IGF-1, testosterone, estrogen, etc... they all seem to have optimal health benefits when in an "ideal range". Too low is bad. Too high is also bad. No free lunch it seems.
anonnon
People actually take DHEA? Aren't testosterone prohormones extremely unpredictable, with possible aromatization of testosterone into estrogen and conversion of testosterone into DHT as side effects?
nonameiguess
I have no idea if there's any way to know how common it is, but it can be recommended as an anti-aging supplement for people over 55 who have specifically tested as being low in DHEA. It's not widely discussed in any kind of fitness space I've ever looked at other than teenage SARMS users who know they need to supplement with what they usually call a "testosterone base" because taking any SARM will tank natural test production. Couple that with widespread aversion to needles, which is why they're using SARMS rather than steroids in the first place, and you might sometimes see people trying to use DHEA, which isn't going to do jack shit but they'll use it anyway.
It's also one of those dubious bullshit upsell add-ons you'll see in men's clinics that exist to give people who don't need it prescriptions for TRT.
Lifelong supplementation that would be equivalent to a genetic predisposition to making more of it naturally has to be exceedingly rare, though, probably to the point that zero people ever have done it.

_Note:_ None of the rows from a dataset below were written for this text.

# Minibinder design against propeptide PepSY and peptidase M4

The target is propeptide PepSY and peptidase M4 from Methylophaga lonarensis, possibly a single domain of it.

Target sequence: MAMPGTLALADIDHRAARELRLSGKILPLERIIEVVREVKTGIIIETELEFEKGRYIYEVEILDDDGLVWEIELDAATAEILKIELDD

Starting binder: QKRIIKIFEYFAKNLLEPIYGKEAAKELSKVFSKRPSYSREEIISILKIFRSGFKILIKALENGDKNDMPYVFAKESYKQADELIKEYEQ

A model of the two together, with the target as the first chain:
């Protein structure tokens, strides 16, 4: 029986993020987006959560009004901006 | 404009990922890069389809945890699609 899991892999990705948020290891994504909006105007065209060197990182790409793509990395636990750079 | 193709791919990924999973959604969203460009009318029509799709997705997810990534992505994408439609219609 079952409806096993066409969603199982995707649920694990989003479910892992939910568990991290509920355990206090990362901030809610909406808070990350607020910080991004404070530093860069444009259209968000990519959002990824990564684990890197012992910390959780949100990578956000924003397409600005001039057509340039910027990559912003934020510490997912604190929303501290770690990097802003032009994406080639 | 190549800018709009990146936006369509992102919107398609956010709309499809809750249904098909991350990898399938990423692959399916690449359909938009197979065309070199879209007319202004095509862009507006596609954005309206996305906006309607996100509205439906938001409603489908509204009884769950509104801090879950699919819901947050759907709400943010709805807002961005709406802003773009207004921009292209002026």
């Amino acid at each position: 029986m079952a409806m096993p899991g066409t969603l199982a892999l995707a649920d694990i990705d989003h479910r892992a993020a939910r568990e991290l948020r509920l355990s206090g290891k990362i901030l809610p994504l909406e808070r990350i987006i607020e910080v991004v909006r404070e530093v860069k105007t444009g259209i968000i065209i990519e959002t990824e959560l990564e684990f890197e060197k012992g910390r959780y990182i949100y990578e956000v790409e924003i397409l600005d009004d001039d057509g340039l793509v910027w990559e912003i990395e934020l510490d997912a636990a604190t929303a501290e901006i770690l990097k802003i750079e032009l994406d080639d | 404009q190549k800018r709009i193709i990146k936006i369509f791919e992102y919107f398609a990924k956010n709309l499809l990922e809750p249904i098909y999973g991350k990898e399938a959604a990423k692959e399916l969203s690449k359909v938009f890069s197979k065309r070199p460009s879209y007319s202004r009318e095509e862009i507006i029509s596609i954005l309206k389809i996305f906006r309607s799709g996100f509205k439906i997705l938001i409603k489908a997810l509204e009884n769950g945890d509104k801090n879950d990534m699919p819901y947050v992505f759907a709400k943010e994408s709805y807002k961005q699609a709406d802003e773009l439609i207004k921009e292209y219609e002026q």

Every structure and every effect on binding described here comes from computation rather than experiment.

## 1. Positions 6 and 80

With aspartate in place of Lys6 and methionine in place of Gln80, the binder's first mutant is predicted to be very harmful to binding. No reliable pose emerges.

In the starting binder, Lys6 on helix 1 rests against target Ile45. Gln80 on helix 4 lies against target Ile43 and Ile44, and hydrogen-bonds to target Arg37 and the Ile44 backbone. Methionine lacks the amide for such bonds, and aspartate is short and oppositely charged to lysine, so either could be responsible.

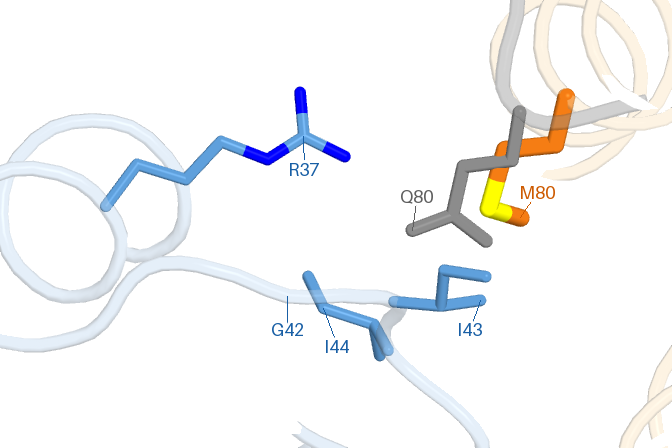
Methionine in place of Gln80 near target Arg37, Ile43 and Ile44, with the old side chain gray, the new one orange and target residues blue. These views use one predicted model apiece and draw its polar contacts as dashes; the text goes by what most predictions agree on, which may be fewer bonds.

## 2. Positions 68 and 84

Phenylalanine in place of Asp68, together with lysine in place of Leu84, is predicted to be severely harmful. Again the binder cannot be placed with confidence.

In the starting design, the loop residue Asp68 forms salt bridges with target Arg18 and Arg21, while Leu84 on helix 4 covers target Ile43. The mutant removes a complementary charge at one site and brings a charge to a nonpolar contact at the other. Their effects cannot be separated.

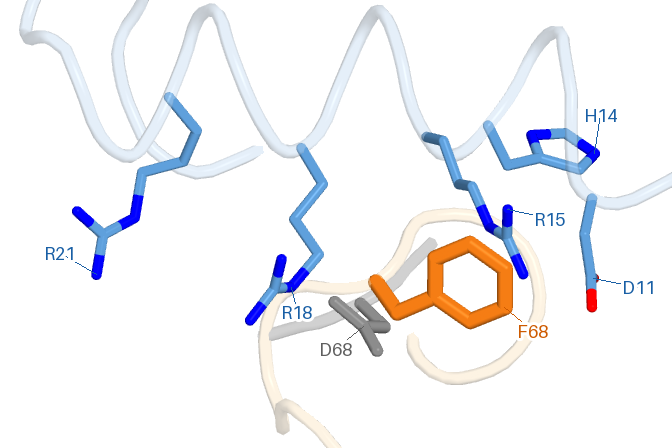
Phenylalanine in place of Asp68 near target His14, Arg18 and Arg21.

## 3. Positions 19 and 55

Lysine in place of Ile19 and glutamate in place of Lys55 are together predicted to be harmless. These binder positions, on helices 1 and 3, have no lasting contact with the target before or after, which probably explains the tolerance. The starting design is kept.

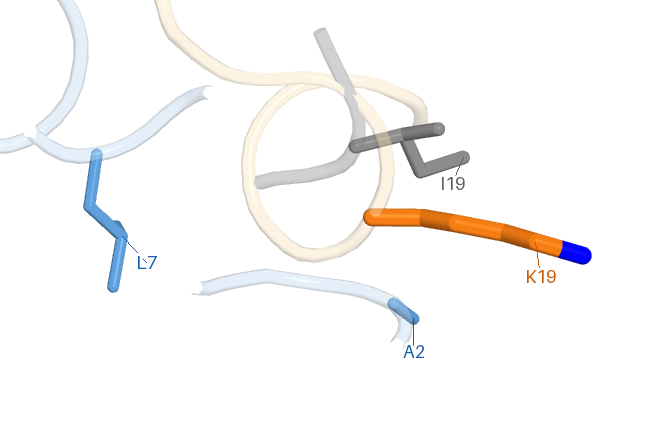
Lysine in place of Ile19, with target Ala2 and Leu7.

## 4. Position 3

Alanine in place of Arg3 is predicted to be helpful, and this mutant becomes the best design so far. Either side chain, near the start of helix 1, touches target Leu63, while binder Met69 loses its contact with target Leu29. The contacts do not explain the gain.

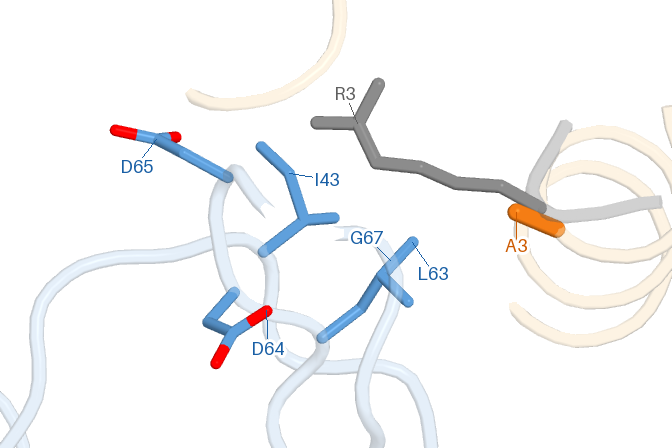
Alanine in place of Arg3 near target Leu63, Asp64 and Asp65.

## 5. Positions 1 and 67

Junk study. Literally everything about it is garbage. I know that I shouldn't be, but I'm astounded that this passed peer review.
The manuscript's claim that DHEA-S shortens male lifespan relies on a fundamentally flawed Mendelian randomization (MR) analysis. The core problem is extremely weak genetic instruments: Only 3 variants per sex, explaining just 1% of DHEA-S variance (!), likely inflated by a small discovery cohort. These variants are also pleiotropic (affecting multiple steroid/metabolic pathways), and thus violate a key MR assumption. With only 3 variants, standard pleiotropy tests (MR-Egger, weighted median) are useless. Under the circumstances, claims of "no pleiotropy" are completely untenable.
Critical biases compound this: Adjusting the exposure GWAS for BMI introduces collider bias. Using noisy parental lifespan as a proxy outcome injects measurement error, socio-economic confounding, and sex-discordant genetic issues. Statistical power is overstated, and multiple testing (10+ primary tests) is ignored -- the key lifespan finding wouldn't survive correction.
Also LOL(!!!) at using this junk to push policy recommendations against DHEA supplements. Is this a hatchet job funded by a private interest group?! Even if we take the most generous interpretation of their findings, MR assesses lifelong genetic exposure, not short-term supplementation in relevant populations.
And basically it's a textbook case of why so much of the scientific literature is junk. Maybe I'll seriously write the editors a letter regarding this paper.